Religion
- Affiliation: Reform Judaism
- Ecclesiastical or organizational status: Synagogue
- Leadership: Rabbi Gregory Marx; Rabbi Jason Bonder (Associate);
- Status: Active

Location
- Location: Maple Glen, Greater Philadelphia, Pennsylvania
- Country: United States
- Interactive map of Congregation Beth Or
- Coordinates: 40°11′1″N 75°11′25″W﻿ / ﻿40.18361°N 75.19028°W

Architecture
- Style: Synagogue
- Established: 1955 (as a congregation)
- Completed: 2006

Website
- bethor.org

= Congregation Beth Or =

Reform Jewish synagogue in Maple Glen, Pennsylvania, US

Congregation Beth Or logo

Congregation Beth Or (transliterated from Hebrew as "House of Light") is a Reform Jewish congregation and synagogue located in Maple Glen, a northern suburb of Greater Philadelphia, Pennsylvania, in the United States.

==History==
Beth Or was established in 1955 in Mount Airy.
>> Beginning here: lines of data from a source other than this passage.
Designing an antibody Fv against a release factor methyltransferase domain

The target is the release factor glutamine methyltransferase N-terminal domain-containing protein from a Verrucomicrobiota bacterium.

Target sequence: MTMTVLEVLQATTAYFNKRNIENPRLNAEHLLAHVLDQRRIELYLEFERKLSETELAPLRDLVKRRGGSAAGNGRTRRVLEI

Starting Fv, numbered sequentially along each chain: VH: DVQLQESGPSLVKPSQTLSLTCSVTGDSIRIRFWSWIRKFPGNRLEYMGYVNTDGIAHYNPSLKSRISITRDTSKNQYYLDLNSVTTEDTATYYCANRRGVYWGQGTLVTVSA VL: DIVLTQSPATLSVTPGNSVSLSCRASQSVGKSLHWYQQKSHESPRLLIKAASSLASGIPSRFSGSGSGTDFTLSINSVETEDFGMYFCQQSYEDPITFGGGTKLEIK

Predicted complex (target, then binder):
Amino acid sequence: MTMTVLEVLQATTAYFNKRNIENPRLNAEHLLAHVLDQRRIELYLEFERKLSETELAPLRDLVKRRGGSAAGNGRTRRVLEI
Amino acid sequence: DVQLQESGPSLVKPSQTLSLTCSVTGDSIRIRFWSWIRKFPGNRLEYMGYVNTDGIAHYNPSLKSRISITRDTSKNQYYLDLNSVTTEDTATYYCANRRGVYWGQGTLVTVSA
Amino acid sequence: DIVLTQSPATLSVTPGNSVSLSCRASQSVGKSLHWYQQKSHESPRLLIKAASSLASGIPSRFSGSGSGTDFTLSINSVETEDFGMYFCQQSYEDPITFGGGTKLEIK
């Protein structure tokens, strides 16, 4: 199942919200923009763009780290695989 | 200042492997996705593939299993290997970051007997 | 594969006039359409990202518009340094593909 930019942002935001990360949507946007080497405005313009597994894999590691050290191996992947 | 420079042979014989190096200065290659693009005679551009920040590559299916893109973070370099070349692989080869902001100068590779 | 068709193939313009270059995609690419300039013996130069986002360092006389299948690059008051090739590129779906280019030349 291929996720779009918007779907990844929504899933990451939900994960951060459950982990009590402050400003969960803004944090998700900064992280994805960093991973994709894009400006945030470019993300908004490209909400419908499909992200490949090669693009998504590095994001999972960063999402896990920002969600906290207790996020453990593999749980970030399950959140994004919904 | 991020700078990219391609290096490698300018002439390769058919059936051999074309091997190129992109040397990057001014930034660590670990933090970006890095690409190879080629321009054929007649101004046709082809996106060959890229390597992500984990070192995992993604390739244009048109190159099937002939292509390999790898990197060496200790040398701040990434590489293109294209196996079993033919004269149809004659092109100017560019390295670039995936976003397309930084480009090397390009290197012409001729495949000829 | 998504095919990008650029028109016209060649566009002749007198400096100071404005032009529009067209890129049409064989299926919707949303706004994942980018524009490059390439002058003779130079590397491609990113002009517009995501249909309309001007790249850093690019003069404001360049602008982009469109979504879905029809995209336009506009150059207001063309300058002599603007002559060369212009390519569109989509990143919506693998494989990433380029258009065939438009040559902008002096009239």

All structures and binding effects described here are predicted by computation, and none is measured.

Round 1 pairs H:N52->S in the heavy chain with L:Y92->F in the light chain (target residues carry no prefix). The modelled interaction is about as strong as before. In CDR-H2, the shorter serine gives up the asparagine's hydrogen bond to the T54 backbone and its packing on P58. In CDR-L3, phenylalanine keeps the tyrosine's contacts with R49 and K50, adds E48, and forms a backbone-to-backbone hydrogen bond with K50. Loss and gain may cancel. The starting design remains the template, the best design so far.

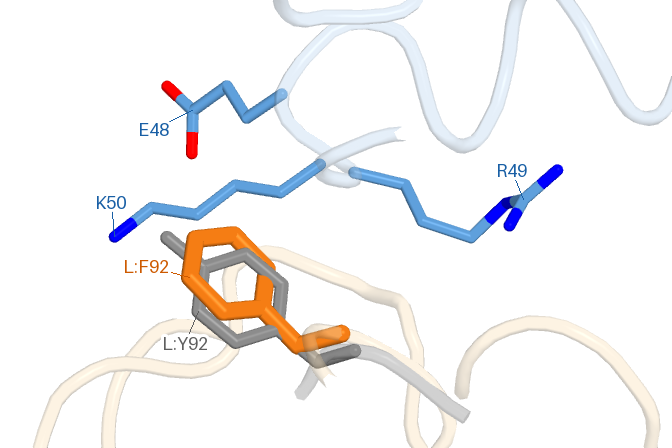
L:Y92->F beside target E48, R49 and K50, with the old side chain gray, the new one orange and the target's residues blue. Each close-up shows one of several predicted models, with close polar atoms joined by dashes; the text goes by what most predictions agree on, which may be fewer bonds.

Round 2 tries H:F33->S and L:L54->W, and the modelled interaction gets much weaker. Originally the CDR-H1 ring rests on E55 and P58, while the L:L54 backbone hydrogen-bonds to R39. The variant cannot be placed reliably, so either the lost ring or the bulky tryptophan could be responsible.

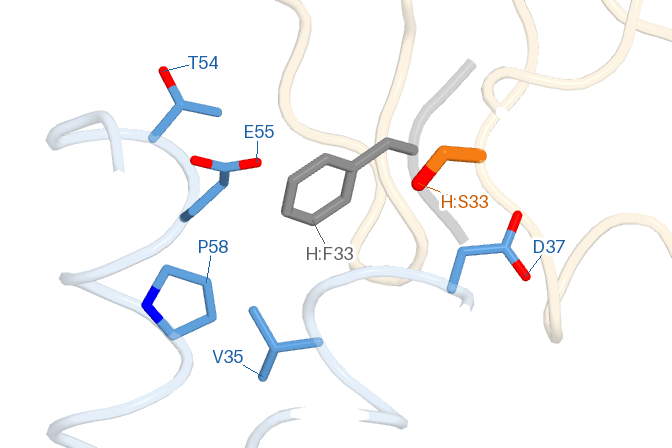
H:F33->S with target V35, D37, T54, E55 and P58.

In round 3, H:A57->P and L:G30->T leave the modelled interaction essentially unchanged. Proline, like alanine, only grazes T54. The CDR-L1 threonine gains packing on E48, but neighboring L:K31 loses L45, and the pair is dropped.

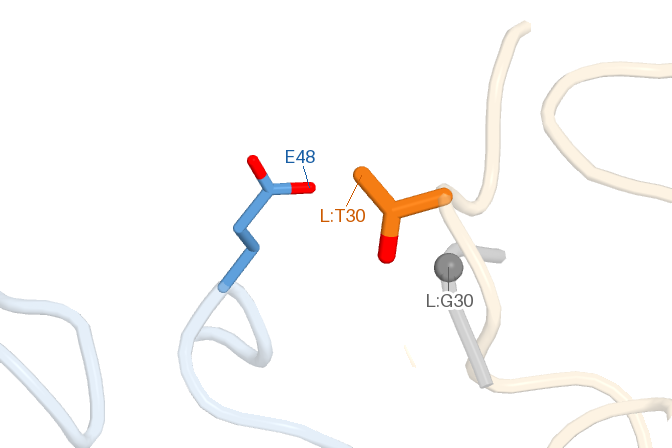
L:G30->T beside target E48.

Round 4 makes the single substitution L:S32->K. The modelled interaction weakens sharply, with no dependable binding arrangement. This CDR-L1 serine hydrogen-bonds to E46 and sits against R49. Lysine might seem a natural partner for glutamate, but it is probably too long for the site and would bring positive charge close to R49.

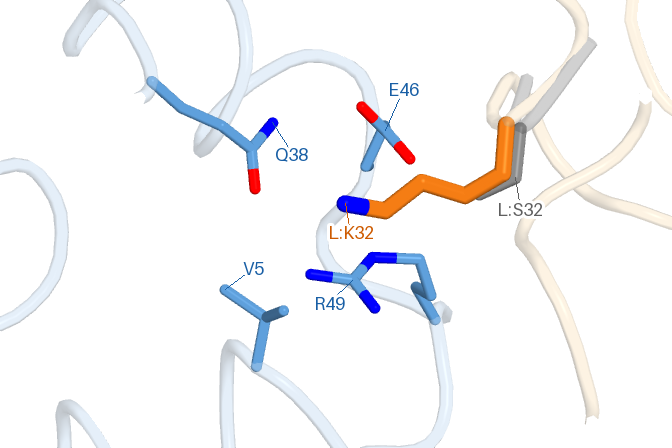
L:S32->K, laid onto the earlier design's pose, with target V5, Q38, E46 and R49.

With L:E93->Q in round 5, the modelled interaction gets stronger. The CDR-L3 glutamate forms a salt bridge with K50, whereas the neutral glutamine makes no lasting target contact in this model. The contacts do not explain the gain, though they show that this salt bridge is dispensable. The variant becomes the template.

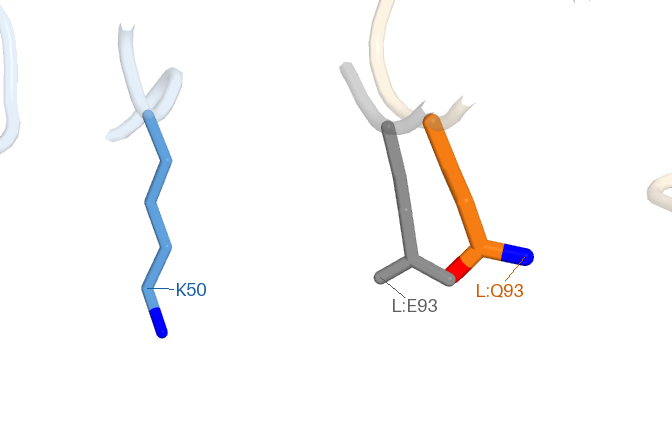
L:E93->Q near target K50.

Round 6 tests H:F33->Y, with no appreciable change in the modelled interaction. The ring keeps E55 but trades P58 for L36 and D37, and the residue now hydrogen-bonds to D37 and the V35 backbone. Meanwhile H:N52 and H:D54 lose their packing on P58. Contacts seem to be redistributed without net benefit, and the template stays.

In 1974, the congregation moved to Spring House, until relocating in 2006 to its current home in Maple Glen. The dedication of the new synagogue on May 15, 2006, was attended by Pennsylvania Governor Ed Rendell.

Rabbi Gregory Marx has led Beth Or since 1989. In 2018, Associate Rabbi Jason Bonder joined the congregation.